SOURCE DATA →
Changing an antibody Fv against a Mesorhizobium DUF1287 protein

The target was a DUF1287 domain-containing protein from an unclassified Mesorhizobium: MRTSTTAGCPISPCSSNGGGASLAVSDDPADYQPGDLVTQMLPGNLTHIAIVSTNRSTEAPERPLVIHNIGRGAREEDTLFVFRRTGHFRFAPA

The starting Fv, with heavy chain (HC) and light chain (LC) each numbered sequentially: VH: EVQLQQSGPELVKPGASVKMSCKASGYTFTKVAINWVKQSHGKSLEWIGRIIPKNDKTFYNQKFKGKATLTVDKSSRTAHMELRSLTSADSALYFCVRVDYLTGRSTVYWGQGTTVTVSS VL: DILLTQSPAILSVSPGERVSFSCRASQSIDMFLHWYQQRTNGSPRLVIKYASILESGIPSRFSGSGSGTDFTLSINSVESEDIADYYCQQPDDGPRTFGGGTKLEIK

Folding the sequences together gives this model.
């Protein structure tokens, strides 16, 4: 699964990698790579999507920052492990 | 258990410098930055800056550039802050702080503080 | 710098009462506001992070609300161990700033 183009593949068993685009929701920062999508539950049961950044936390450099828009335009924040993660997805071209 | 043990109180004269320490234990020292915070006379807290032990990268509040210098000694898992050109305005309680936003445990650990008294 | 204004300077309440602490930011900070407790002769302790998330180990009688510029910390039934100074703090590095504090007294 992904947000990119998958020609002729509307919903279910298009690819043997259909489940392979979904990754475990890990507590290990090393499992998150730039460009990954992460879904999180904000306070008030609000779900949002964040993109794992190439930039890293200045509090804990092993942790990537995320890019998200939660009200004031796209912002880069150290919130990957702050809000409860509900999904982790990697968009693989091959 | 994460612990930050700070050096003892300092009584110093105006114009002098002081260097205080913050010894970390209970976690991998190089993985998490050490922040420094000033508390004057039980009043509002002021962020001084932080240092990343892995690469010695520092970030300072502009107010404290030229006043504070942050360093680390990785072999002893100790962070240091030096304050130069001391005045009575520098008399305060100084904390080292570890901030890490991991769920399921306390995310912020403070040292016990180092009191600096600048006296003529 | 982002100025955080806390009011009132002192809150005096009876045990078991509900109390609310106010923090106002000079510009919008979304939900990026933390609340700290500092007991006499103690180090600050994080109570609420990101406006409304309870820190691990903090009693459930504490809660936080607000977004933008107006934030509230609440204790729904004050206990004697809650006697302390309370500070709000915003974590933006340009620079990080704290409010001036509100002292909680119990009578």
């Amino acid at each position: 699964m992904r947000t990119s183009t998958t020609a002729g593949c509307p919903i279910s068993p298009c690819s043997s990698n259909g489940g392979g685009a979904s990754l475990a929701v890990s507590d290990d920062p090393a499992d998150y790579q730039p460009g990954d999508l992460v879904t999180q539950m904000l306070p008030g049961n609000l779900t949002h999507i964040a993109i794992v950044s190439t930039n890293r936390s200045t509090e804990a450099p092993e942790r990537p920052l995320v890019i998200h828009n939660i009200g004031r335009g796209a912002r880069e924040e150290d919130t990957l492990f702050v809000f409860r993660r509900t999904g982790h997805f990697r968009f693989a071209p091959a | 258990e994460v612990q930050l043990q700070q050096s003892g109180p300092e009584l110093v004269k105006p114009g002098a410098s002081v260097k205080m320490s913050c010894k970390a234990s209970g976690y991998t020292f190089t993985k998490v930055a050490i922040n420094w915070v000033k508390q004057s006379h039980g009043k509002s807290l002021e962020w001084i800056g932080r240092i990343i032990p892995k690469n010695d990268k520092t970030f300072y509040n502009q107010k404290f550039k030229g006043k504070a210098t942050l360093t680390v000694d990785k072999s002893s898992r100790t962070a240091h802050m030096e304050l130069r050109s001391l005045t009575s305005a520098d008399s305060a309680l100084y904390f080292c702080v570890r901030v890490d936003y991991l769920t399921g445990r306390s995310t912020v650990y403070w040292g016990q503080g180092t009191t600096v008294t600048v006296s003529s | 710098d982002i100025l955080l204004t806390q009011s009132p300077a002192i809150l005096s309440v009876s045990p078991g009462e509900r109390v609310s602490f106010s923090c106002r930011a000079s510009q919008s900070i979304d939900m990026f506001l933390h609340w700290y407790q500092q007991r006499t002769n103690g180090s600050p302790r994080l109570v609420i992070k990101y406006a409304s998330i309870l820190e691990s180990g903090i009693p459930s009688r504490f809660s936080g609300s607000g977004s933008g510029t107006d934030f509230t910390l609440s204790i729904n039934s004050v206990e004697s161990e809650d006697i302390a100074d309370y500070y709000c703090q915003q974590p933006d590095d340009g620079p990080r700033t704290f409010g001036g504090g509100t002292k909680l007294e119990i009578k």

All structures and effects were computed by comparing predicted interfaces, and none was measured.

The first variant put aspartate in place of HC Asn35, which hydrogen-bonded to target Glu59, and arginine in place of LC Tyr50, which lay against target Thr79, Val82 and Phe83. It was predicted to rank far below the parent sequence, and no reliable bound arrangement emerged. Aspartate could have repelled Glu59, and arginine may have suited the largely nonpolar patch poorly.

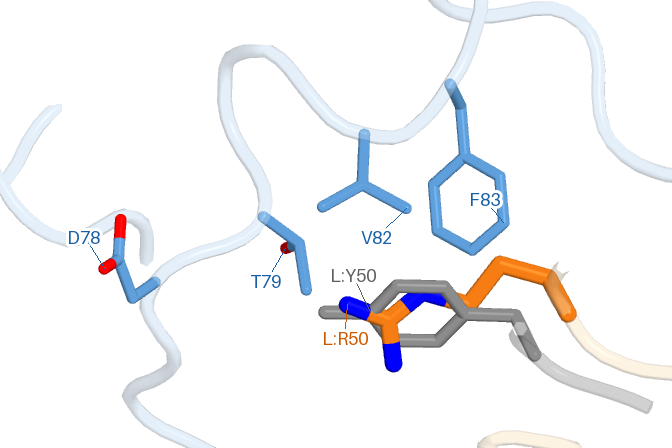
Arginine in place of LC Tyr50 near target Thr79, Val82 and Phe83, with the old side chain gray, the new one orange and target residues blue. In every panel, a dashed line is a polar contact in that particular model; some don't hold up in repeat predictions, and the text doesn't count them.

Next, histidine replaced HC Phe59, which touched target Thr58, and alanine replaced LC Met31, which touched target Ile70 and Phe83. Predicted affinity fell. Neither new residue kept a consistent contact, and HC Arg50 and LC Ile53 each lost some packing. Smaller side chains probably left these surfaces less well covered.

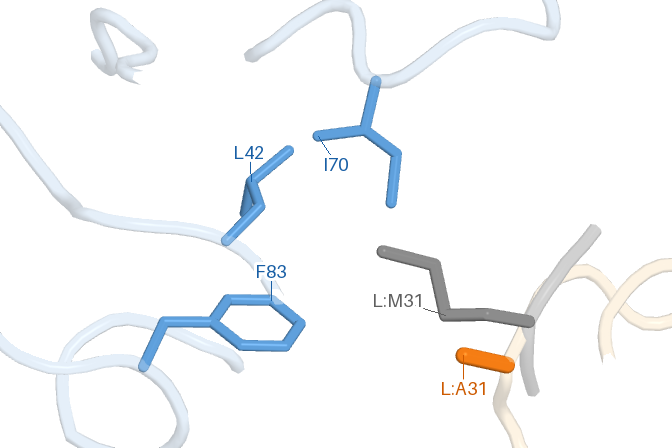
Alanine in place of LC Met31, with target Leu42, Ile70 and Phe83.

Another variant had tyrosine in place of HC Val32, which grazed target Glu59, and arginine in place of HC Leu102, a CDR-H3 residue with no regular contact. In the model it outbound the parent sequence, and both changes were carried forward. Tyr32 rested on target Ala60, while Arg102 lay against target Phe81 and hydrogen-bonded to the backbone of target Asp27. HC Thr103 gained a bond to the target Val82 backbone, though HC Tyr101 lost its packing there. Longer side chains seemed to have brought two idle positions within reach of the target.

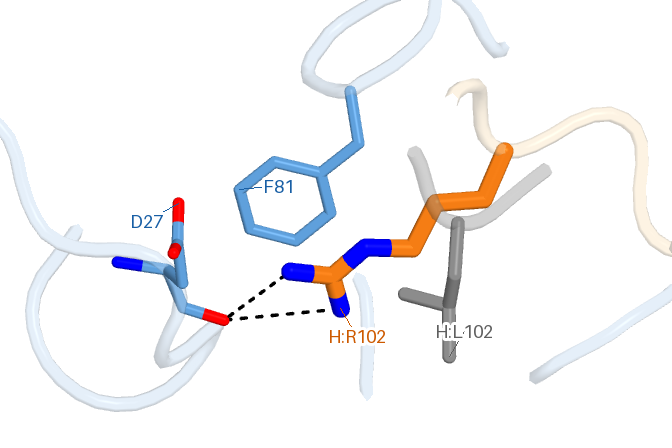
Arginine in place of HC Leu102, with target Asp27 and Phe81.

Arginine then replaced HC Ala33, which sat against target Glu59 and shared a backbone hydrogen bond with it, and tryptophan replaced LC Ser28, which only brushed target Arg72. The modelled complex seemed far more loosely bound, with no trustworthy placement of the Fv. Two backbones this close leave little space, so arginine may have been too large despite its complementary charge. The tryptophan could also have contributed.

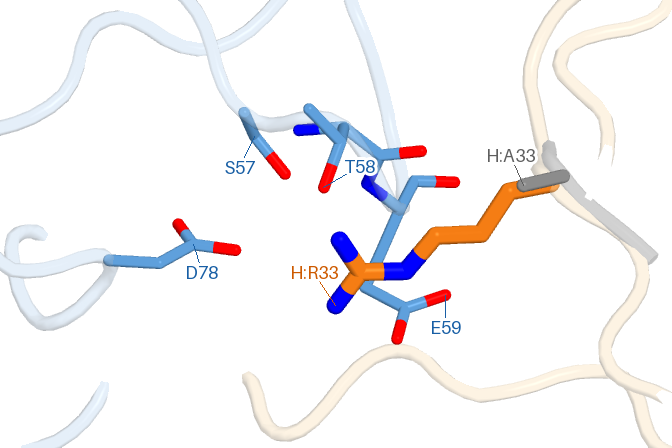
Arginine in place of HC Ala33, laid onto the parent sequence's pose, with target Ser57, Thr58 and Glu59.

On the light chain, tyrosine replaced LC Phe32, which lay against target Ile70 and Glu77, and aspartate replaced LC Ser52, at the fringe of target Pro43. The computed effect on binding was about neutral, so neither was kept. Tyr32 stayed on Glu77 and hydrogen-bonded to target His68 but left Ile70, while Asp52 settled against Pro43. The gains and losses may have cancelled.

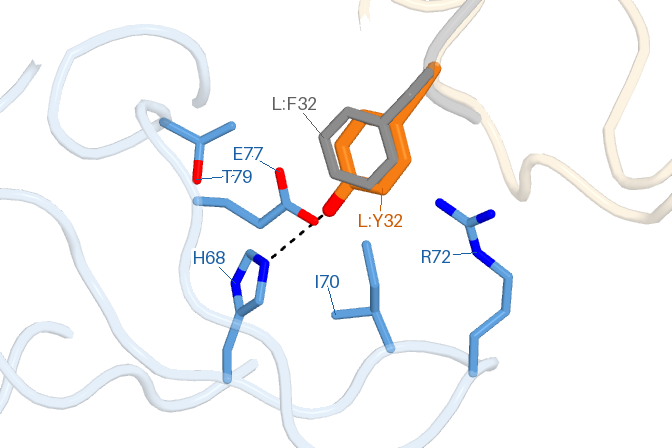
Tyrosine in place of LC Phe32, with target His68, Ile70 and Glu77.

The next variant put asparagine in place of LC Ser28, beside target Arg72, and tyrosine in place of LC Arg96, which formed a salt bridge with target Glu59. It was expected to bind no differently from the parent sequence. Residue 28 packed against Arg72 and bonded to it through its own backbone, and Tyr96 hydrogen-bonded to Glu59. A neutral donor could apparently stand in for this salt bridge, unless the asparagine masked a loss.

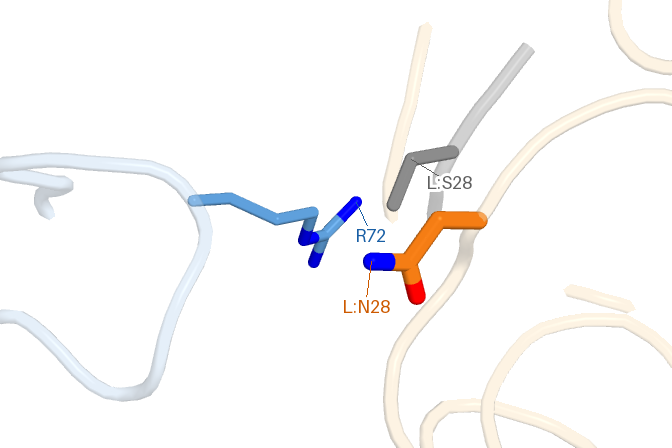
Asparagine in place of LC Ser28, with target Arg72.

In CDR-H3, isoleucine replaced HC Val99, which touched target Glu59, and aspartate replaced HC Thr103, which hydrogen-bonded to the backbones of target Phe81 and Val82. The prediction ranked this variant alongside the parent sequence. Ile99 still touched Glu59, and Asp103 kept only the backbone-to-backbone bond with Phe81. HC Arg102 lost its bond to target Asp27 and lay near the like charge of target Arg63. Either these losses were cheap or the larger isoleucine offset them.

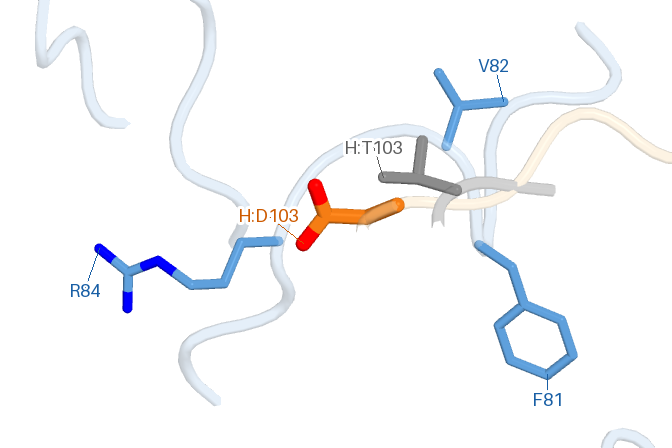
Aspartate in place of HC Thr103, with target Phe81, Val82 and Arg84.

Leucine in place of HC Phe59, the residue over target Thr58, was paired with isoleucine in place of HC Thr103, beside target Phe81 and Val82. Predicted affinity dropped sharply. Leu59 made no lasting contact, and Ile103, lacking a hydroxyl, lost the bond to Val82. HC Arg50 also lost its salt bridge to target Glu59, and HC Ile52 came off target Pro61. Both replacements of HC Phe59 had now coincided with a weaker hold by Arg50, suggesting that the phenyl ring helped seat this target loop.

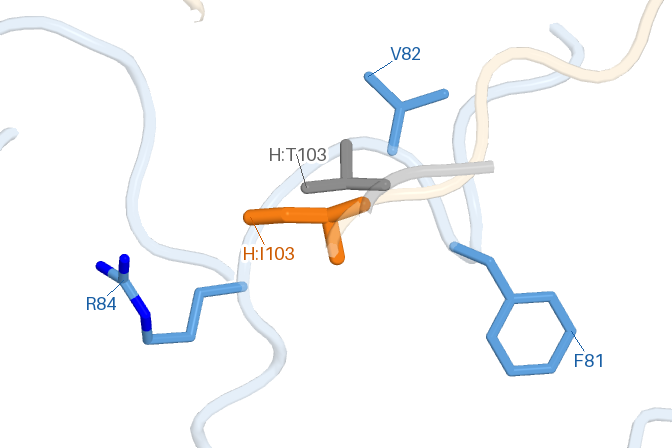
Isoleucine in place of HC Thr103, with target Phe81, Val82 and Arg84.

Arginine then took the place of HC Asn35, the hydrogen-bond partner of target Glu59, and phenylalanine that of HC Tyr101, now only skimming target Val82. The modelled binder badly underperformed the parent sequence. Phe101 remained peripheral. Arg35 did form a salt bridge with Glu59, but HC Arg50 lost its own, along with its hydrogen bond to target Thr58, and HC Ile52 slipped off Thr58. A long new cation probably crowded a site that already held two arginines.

REQUIRED WORK → Return only the lines above that run from the opening line through the line containing "The target was", exactly as written.

RESPONSE TO THE TASK →
Changing an antibody Fv against a Mesorhizobium DUF1287 protein

The target was a DUF1287 domain-containing protein from an unclassified Mesorhizobium: MRTSTTAGCPISPCSSNGGGASLAVSDDPADYQPGDLVTQMLPGNLTHIAIVSTNRSTEAPERPLVIHNIGRGAREEDTLFVFRRTGHFRFAPA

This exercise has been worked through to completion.